What makes a good default, and in a world where most people save into one what other fund choices should there be

For those responsible for choosing or recommending a scheme, there’s a need to find a default that’s right for workers within an appropriate risk framework. This can be challenging given the diversity among workforces, even small ones.

Our response has been to create a default strategy of nearly 50 retirement date funds. When a worker enrols, their money is invested in a retirement date fund based on the year they’re expected to retire. For example, if the year they’re expected to retire is 2055 we’ll invest the member’s retirement pot in the 2055 fund.

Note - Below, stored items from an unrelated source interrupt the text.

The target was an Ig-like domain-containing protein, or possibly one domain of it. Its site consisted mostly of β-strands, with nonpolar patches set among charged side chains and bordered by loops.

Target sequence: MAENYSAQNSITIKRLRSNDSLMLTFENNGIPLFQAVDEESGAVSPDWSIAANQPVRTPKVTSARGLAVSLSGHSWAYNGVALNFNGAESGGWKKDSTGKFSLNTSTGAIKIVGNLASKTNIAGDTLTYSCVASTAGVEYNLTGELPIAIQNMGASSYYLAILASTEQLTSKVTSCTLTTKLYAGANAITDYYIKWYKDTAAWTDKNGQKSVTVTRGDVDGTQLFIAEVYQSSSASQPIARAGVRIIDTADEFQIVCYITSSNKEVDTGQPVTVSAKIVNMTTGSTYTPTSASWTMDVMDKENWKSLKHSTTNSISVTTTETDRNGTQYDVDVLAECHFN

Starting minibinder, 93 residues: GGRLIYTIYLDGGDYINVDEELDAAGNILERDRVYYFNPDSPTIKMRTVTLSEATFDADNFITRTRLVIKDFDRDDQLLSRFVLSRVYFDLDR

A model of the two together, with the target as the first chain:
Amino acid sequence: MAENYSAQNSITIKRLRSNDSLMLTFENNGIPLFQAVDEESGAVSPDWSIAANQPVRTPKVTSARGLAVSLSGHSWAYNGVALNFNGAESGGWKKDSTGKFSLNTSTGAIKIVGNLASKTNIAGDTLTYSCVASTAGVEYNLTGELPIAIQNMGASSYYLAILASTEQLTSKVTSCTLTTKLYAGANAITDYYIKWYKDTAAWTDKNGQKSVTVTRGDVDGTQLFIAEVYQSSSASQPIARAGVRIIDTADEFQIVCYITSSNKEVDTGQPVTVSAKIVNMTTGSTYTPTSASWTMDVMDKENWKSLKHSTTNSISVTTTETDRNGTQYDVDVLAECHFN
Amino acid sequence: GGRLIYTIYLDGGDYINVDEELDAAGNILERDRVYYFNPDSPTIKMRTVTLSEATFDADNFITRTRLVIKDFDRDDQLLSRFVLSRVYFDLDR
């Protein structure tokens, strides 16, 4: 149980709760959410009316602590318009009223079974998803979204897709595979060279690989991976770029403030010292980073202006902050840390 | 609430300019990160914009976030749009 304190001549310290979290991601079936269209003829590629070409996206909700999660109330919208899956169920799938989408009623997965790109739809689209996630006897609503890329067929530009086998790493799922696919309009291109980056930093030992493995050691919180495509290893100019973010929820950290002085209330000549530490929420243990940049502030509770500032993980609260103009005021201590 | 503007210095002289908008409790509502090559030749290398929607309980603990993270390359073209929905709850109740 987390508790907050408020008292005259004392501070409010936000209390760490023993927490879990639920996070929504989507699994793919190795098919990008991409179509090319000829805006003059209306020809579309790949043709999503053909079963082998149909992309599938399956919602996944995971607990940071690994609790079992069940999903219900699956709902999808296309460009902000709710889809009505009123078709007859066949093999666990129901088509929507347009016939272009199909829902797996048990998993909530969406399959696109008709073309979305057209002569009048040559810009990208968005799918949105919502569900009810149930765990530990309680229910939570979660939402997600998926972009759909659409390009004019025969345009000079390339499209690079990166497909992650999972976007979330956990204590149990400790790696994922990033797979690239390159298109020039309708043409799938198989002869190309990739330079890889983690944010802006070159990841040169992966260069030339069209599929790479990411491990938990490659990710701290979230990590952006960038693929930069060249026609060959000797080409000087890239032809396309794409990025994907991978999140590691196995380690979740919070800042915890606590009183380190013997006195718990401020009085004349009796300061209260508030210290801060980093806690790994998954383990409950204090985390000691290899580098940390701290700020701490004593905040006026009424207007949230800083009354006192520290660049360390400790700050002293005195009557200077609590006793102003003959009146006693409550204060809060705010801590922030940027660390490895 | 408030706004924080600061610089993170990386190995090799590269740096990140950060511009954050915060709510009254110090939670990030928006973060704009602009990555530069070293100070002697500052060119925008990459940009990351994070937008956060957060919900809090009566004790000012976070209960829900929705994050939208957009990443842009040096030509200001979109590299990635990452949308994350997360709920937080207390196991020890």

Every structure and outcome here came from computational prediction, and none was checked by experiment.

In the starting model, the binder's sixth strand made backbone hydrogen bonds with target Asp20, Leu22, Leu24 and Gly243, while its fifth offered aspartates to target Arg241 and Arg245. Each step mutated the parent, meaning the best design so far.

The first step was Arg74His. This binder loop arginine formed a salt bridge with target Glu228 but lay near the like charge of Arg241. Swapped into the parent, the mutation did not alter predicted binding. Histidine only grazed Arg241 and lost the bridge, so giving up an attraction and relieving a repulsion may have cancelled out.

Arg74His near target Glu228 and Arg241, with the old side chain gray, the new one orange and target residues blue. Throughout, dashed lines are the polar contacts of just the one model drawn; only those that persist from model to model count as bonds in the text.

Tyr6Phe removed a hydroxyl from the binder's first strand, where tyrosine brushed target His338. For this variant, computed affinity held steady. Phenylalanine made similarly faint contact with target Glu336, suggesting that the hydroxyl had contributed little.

Each fund is a single-year target date fund, and this set up is unique in the UK. Whatever approach people select to meet the needs of the workers in question, the aim will be to find something that’s right for most of the workforce.

Around this default, how many fund choices are too few? How low can the number of alternatives go before it’s at odds with the regulatory guidance and what clients’ workers need? Or is this less about the number and more about the variety a scheme’s fund range offers?

A number of factors are important here:

  • The total range of different risk profiles offered across the options

  • Whether a scheme might be offering a number of funds that, on closer inspection, cluster around the same risk profile

  • Whether different faiths and beliefs are reflected in the fund choices. A range that is inclusive and reflects diversity will reduce the risk of savers wanting to opt out because they don’t feel catered for

  • Whether the fund options available are the legacy of existing schemes or have been tailor-made for auto enrolment savers

The majority of those responding to the international consultation that informed Nest’s investment strategy recommended keeping our fund choices clear, simple and small in number. They said this would be the best way to help members make sensible decisions, and would also be consistent with low charges.

Today, in addition to the yearly cohort of target date funds that make up our default strategy, Nest offers five alternatives covering ethical investment, sharia, higher risk, lower growth and pre-retirement.

These five choices reflect the diversity of our members’ needs without being overwhelming. Members have access to options that cover a broad risk spectrum that also reflects diversity in terms of faith and beliefs.

We think that providing a clearly defined default strategy and supporting choice framework – where all the options are well defined and meaningful – is right for auto enrolment. It not only meets the Pensions Regulator’s expectations, but also the needs of employers and their workers, many of whom are now saving for their retirement for the first time.